Exercise brief: Take the lines in the listing below from the line with "W7E is shown with target F16 and R20." up to and including the line with "User: Binder S1" and set them down exactly, skipping pictures and adding nothing.

Stored data:
· · · · ·

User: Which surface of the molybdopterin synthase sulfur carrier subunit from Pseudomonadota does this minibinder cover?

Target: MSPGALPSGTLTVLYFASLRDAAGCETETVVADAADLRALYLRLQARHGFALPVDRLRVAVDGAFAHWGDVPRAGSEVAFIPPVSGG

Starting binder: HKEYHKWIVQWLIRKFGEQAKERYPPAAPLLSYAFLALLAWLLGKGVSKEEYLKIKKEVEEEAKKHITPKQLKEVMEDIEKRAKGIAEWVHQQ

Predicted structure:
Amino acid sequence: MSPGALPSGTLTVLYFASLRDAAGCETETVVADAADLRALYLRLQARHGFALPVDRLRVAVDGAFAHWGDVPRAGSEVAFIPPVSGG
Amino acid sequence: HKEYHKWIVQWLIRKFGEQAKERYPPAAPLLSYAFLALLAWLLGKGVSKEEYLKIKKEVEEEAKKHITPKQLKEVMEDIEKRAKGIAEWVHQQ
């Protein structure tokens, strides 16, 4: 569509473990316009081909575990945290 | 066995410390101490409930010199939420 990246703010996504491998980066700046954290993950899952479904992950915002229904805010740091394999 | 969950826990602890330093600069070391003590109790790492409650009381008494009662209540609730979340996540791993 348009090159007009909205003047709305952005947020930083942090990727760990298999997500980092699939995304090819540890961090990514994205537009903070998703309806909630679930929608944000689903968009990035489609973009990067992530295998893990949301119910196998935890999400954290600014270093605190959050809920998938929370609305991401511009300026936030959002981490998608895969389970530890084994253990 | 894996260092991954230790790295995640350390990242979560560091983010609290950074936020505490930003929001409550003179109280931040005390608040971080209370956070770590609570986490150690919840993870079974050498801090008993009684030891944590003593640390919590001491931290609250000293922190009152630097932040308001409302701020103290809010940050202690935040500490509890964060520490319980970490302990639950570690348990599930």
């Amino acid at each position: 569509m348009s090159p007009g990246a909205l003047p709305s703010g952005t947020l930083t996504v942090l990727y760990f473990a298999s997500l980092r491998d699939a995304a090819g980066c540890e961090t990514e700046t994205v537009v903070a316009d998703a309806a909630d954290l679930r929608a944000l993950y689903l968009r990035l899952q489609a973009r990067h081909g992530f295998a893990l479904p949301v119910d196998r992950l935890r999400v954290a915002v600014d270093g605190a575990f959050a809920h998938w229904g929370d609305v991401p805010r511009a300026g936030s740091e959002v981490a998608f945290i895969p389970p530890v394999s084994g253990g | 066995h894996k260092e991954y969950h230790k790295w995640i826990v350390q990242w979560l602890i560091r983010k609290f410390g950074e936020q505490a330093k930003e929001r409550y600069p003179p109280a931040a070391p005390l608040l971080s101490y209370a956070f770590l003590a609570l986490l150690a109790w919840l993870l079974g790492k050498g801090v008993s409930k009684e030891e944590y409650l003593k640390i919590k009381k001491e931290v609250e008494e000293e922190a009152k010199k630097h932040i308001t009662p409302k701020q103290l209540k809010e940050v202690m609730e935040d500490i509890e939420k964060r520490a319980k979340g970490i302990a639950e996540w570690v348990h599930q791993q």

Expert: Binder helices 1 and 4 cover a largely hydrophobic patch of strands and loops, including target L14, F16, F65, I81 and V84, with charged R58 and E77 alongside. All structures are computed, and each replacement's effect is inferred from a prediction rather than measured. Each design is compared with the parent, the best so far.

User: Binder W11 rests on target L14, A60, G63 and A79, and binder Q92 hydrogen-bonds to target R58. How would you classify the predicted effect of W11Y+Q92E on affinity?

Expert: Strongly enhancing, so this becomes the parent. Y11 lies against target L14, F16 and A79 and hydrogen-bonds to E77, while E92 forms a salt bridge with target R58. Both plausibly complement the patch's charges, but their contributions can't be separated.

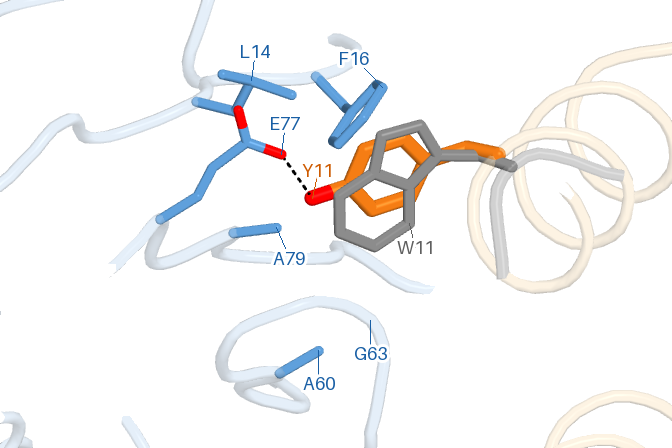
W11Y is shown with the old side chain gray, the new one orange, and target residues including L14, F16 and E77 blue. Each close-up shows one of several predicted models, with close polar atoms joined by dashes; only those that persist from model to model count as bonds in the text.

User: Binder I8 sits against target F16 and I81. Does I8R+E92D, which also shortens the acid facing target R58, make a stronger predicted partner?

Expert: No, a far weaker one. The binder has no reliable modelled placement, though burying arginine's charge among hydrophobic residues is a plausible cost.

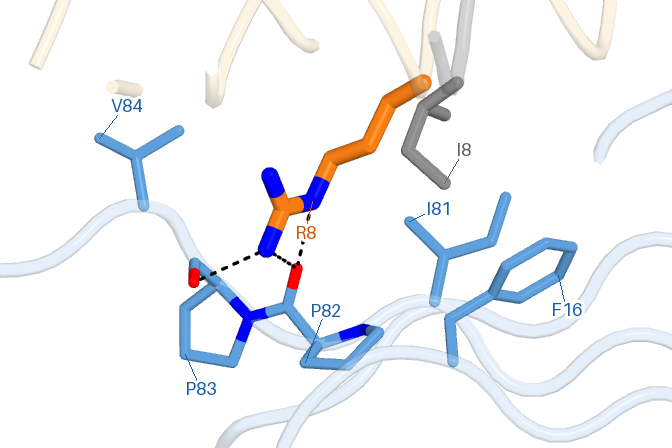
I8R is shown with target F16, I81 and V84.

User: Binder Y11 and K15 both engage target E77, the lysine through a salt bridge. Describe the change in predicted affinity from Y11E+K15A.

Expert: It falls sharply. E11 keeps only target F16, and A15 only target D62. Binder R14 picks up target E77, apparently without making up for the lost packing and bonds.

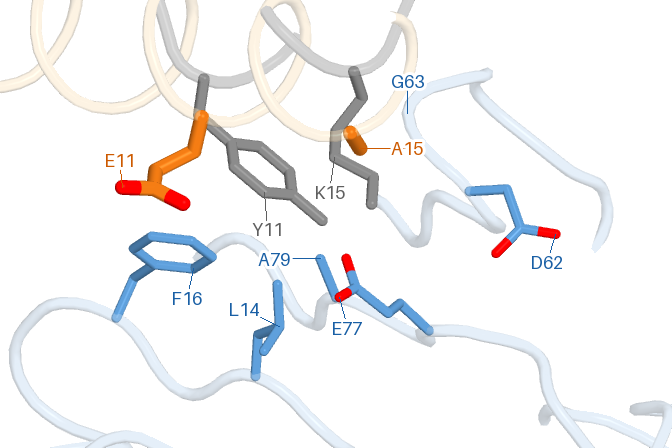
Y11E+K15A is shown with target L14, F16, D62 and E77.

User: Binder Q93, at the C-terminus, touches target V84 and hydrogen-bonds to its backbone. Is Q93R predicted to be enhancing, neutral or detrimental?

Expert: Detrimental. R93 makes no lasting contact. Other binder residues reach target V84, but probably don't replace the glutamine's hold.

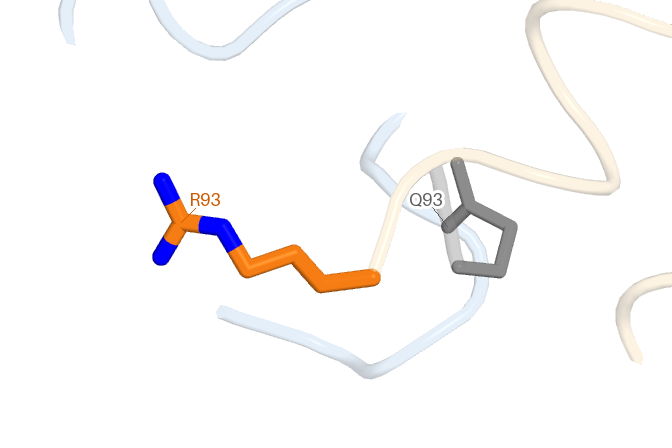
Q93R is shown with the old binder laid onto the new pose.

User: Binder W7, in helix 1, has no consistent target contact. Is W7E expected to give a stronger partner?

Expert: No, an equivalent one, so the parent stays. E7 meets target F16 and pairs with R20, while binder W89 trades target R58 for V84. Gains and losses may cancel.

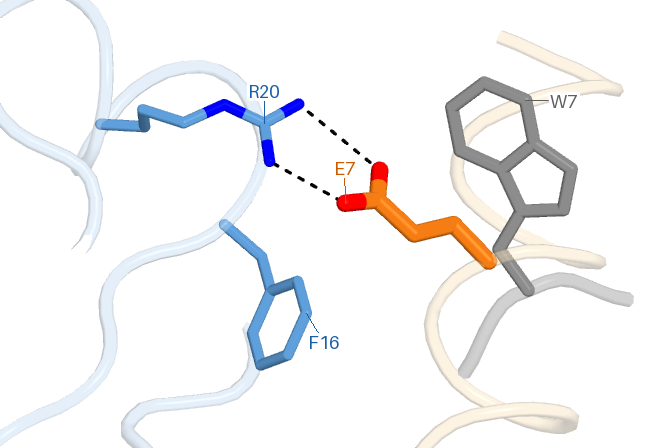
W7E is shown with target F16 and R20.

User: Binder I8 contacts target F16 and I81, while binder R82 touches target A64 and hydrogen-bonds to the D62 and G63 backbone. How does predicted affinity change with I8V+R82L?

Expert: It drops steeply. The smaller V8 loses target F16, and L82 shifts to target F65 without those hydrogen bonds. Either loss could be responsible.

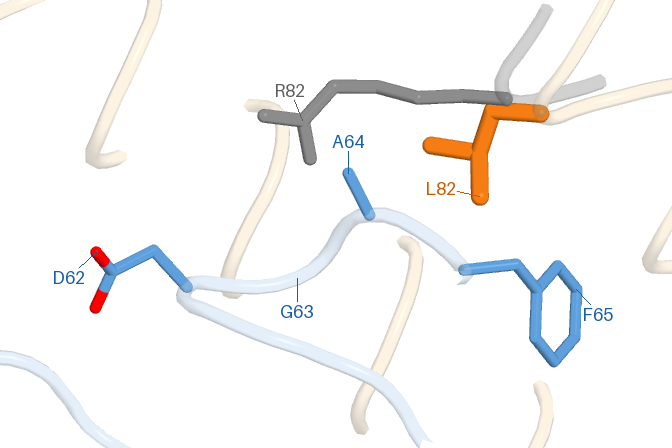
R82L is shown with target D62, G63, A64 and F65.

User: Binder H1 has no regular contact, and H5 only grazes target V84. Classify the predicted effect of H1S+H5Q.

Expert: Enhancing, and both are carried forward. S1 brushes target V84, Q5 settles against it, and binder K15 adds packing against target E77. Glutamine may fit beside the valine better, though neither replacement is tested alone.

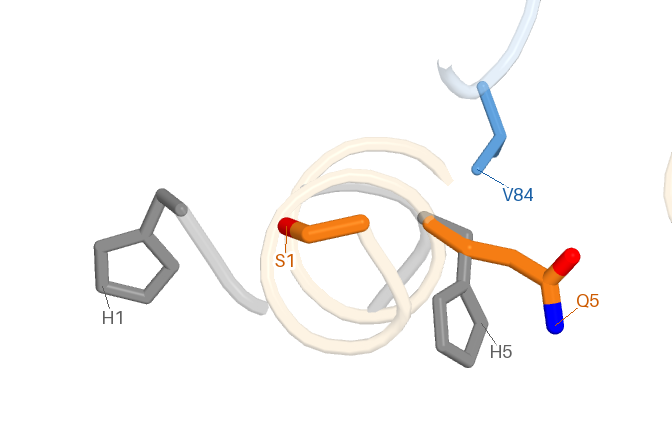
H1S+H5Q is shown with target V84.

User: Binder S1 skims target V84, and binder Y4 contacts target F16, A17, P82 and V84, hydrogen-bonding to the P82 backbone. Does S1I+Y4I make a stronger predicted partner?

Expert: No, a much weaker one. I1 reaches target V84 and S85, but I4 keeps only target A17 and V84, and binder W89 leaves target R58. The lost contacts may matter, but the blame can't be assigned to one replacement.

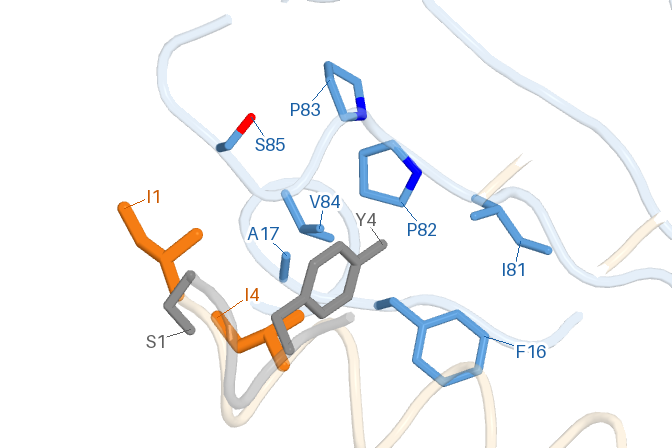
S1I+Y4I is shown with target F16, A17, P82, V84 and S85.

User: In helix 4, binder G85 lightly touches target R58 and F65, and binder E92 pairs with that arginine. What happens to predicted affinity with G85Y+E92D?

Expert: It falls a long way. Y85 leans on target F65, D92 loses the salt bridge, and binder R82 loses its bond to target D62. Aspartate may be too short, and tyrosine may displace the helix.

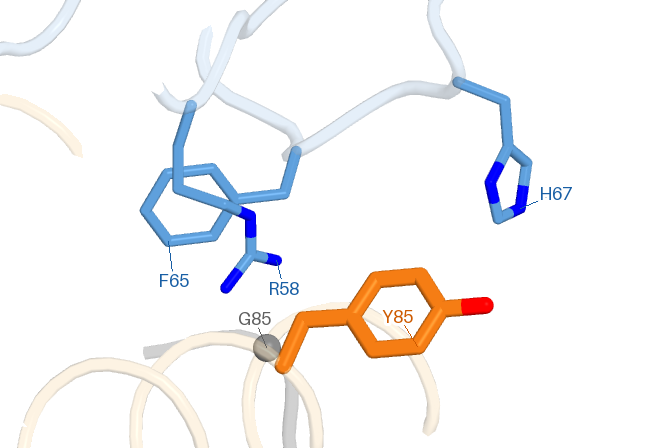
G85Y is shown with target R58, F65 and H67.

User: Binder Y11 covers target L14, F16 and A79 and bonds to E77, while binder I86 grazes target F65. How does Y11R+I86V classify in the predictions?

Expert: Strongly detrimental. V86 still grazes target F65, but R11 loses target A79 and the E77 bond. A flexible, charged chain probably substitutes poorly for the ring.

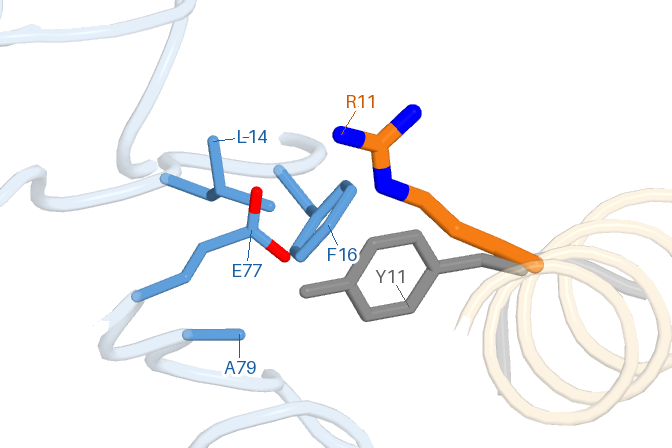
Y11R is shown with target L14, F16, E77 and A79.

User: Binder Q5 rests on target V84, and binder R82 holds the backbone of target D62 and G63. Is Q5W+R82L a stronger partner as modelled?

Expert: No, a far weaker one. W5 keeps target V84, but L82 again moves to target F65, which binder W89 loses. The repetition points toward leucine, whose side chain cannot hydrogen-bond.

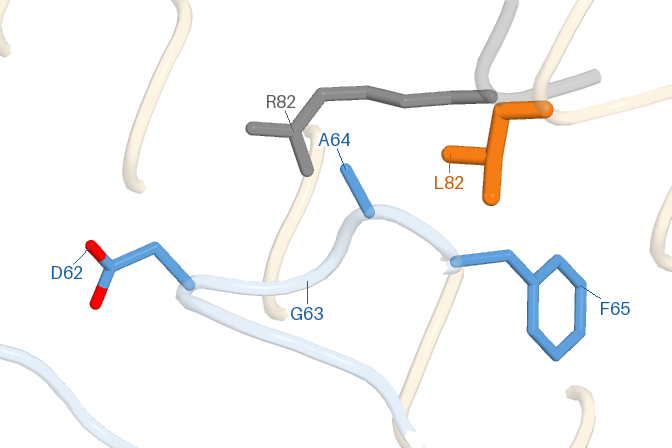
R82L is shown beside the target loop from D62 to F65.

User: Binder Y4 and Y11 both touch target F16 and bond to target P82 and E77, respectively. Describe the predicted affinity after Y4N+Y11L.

· · · · ·

Answer space:
W7E is shown with target F16 and R20.

User: Binder I8 contacts target F16 and I81, while binder R82 touches target A64 and hydrogen-bonds to the D62 and G63 backbone. How does predicted affinity change with I8V+R82L?

Expert: It drops steeply. The smaller V8 loses target F16, and L82 shifts to target F65 without those hydrogen bonds. Either loss could be responsible.

R82L is shown with target D62, G63, A64 and F65.

User: Binder H1 has no regular contact, and H5 only grazes target V84. Classify the predicted effect of H1S+H5Q.

Expert: Enhancing, and both are carried forward. S1 brushes target V84, Q5 settles against it, and binder K15 adds packing against target E77. Glutamine may fit beside the valine better, though neither replacement is tested alone.

H1S+H5Q is shown with target V84.

User: Binder S1 skims target V84, and binder Y4 contacts target F16, A17, P82 and V84, hydrogen-bonding to the P82 backbone. Does S1I+Y4I make a stronger predicted partner?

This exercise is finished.